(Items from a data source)
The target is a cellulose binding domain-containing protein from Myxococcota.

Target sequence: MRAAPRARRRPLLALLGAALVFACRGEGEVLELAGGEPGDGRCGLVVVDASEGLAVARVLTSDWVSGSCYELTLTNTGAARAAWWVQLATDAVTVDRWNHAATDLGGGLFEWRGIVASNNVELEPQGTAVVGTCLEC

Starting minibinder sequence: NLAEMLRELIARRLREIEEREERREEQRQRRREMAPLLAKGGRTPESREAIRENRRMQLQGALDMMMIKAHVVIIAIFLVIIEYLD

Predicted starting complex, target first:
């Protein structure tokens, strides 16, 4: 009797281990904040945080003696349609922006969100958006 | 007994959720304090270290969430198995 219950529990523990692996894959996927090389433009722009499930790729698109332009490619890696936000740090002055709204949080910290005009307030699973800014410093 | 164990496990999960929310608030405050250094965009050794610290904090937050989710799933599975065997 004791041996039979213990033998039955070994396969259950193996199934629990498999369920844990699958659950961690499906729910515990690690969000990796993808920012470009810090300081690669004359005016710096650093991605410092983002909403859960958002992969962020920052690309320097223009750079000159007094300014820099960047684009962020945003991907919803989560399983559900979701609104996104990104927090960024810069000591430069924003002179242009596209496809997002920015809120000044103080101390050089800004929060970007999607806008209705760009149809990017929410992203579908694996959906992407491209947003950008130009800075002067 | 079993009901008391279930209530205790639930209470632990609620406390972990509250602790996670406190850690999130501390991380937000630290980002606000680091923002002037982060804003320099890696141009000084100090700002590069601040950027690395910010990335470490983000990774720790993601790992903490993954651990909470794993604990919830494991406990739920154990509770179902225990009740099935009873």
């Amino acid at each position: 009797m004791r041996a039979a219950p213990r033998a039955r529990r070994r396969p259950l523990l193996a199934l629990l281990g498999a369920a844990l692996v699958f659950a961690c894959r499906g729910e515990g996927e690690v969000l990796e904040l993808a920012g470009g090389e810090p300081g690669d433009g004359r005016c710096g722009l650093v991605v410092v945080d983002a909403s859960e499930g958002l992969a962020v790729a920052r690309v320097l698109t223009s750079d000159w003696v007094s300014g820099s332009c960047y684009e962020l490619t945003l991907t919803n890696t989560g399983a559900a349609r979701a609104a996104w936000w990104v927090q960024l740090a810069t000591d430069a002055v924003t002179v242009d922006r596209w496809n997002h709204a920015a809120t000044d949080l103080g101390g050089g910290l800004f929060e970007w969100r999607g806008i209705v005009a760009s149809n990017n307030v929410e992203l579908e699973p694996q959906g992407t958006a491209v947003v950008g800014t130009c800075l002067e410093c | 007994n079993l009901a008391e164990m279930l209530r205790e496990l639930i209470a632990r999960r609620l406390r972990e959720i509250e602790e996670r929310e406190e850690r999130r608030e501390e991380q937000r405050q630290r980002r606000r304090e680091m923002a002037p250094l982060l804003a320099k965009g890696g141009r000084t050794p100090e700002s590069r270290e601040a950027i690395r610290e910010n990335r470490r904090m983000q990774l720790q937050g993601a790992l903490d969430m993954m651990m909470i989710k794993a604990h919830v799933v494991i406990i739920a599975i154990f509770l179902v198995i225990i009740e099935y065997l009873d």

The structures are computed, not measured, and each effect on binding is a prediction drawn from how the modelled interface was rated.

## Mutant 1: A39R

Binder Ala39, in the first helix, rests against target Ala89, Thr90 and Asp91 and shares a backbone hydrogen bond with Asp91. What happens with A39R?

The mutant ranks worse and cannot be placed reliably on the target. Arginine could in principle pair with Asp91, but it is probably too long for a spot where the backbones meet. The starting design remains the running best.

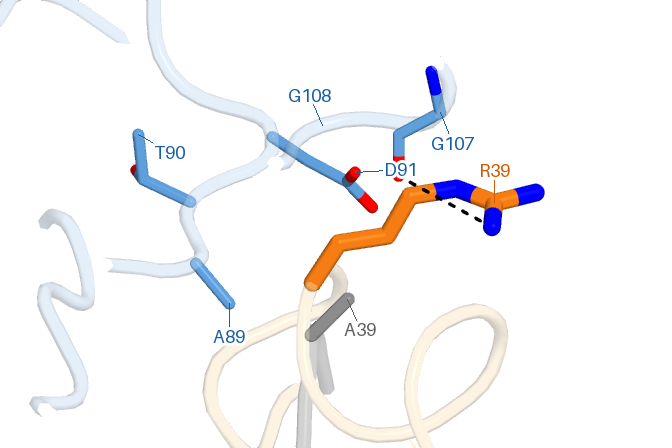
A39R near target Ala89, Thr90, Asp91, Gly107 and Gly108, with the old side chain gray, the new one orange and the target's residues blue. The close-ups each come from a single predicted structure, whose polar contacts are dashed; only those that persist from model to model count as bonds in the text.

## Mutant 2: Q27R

What the task requires —
In the entries above, find lines with "first" and copy each.

Response below —
Predicted starting complex, target first:
Binder Ala39, in the first helix, rests against target Ala89, Thr90 and Asp91 and shares a backbone hydrogen bond with Asp91. What happens with A39R?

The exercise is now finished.